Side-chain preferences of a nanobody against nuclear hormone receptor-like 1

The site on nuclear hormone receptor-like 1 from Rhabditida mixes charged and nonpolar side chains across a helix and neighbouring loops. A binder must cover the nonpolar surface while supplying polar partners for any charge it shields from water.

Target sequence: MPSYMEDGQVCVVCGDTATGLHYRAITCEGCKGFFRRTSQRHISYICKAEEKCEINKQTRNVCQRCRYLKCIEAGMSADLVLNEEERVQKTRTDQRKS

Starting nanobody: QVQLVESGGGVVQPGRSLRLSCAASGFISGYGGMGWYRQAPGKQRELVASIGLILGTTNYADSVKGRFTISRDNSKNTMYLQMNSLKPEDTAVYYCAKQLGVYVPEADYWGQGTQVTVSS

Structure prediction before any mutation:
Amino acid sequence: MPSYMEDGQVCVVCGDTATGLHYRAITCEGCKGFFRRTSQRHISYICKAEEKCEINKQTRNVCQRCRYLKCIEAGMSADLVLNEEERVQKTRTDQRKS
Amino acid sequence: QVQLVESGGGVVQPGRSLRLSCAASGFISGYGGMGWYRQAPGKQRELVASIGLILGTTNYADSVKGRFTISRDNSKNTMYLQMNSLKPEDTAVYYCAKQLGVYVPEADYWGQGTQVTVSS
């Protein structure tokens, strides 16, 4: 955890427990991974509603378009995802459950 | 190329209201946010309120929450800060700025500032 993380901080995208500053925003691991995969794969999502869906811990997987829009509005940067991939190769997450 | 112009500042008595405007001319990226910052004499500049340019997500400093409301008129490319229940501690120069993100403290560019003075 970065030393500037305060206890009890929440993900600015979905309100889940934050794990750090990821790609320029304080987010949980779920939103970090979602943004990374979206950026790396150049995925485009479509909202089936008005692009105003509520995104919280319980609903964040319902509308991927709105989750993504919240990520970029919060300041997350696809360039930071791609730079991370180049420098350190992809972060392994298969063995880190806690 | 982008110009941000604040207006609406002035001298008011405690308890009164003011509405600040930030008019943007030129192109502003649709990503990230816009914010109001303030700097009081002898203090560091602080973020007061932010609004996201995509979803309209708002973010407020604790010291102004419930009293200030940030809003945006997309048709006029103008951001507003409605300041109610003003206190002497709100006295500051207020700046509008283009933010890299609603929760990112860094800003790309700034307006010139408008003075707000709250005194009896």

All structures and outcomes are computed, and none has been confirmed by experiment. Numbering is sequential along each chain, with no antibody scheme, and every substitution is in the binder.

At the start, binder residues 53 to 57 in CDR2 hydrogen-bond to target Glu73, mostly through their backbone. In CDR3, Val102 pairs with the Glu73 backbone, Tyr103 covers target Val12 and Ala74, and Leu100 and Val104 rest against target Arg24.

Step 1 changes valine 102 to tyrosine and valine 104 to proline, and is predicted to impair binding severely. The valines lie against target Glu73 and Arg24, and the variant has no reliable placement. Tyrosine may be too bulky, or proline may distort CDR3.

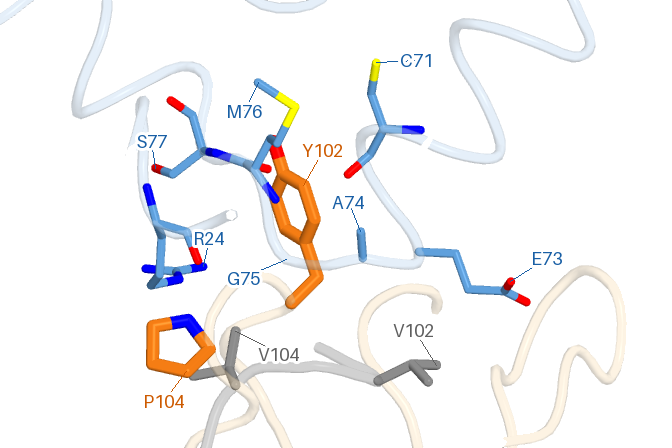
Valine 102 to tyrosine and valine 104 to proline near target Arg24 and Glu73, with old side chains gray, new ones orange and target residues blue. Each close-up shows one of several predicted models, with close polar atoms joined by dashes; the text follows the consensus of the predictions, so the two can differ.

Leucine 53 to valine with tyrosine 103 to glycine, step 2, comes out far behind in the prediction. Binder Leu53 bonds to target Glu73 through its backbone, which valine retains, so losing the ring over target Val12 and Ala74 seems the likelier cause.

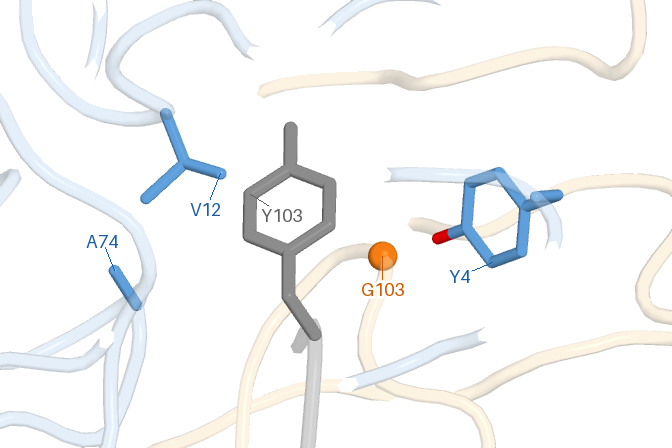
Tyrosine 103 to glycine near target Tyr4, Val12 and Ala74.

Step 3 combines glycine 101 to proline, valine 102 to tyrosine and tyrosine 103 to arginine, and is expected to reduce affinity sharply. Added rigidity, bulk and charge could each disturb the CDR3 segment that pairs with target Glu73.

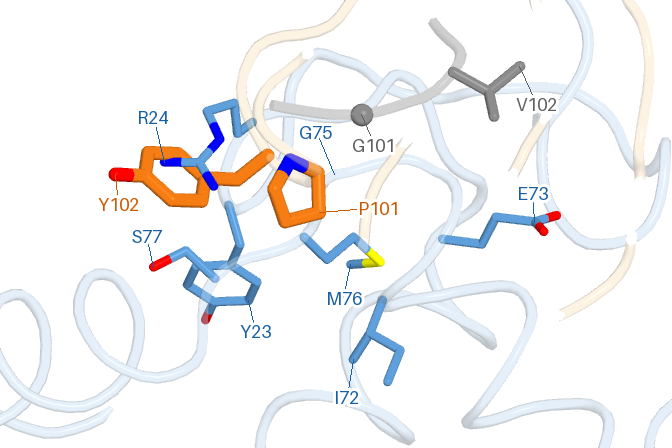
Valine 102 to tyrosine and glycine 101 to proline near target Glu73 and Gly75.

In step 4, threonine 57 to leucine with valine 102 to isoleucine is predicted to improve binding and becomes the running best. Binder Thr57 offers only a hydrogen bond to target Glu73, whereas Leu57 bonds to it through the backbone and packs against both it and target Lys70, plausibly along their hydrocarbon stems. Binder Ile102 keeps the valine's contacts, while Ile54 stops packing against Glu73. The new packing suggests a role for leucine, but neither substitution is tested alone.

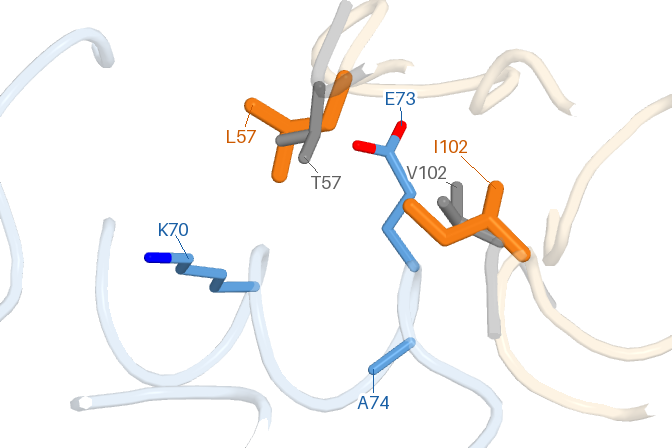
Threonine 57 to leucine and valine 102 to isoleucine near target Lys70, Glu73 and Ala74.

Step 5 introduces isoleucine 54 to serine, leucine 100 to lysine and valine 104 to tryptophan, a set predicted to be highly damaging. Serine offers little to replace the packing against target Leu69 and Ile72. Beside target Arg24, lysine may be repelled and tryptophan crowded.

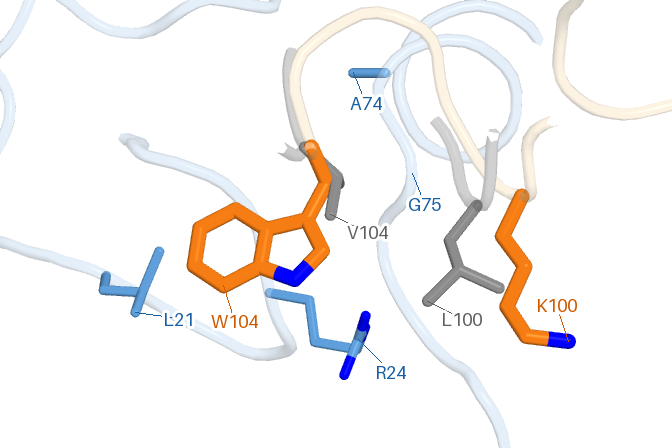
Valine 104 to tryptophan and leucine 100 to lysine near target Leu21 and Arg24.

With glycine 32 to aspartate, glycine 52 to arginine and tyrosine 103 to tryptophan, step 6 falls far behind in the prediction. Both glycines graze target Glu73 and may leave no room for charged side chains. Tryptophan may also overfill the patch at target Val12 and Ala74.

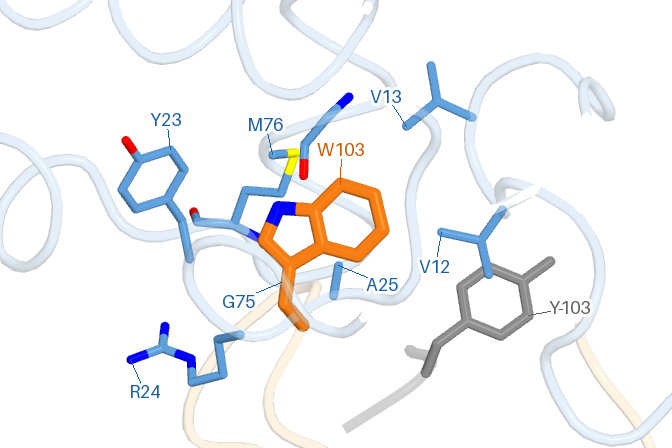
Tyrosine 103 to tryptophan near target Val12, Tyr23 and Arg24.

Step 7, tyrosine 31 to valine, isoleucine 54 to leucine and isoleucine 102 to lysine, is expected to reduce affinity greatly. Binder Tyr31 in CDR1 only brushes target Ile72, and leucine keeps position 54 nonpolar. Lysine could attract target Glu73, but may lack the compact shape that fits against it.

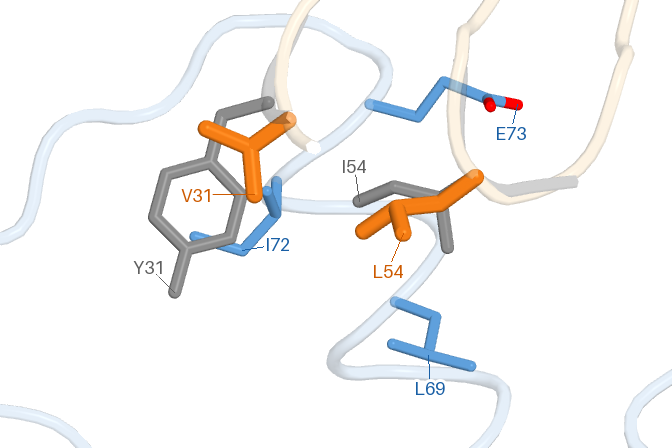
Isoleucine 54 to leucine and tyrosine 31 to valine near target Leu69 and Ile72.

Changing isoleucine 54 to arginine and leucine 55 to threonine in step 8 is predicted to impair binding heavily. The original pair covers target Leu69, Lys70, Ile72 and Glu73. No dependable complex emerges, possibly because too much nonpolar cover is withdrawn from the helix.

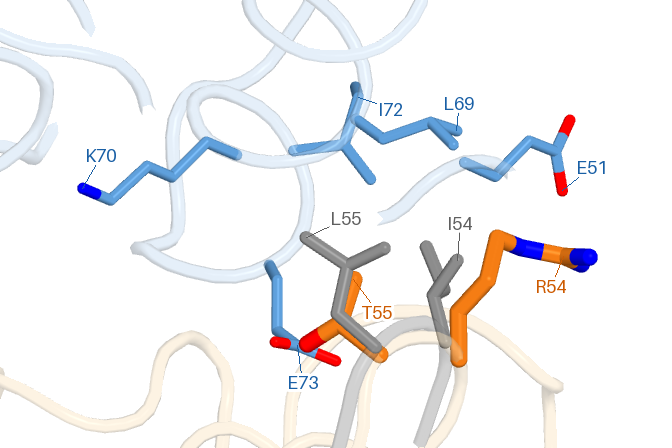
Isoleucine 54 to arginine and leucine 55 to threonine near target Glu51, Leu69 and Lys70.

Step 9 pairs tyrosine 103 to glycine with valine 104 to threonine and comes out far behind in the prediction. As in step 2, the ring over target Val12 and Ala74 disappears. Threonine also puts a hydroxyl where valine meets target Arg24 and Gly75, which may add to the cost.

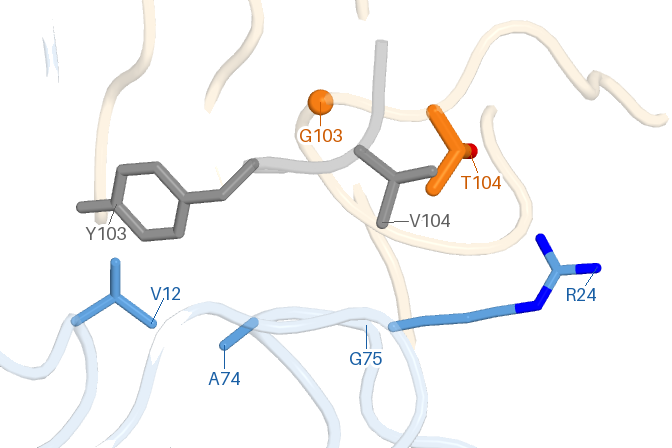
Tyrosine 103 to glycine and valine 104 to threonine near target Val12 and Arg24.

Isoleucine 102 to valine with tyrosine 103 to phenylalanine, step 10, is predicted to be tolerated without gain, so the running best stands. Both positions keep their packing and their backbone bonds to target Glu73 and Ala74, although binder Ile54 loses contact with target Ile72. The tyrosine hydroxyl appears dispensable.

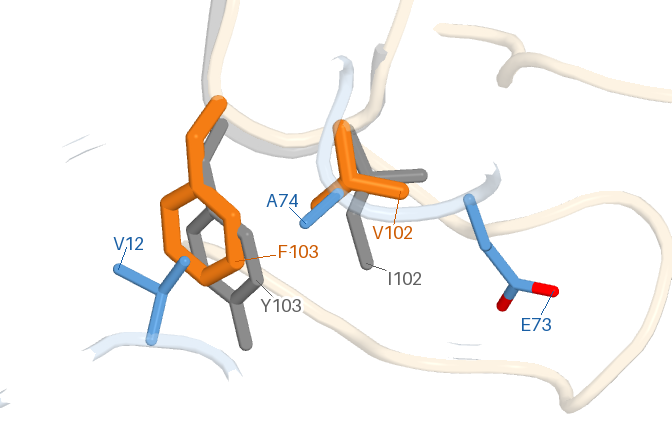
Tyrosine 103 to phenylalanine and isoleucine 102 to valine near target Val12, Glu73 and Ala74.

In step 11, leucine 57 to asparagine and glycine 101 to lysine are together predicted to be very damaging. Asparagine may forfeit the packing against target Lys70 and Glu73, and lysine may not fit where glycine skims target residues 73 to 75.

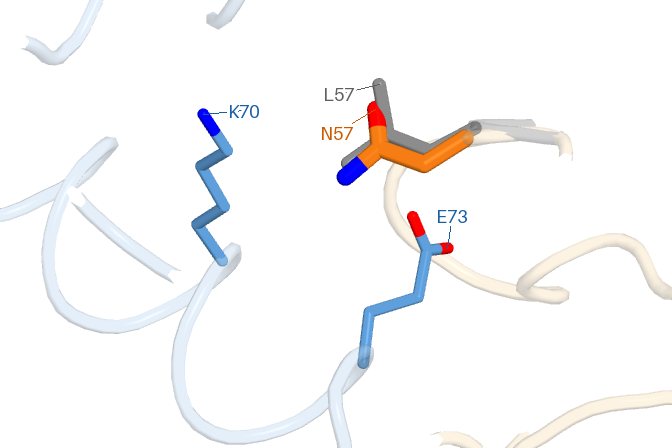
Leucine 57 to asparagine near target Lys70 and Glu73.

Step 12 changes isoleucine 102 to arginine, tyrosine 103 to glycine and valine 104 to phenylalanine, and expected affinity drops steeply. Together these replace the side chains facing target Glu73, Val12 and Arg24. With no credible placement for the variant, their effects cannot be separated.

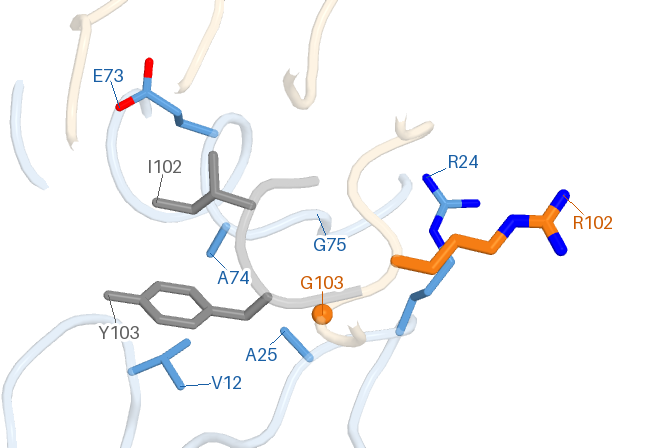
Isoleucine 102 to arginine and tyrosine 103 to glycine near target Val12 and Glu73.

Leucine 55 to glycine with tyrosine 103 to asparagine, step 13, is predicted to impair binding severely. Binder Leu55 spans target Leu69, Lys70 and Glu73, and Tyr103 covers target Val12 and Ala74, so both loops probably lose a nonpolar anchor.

-- Exercise instructions --
Please give the number of lines in the data above that include the string "nanobody", and nothing else.

-- Answer --
2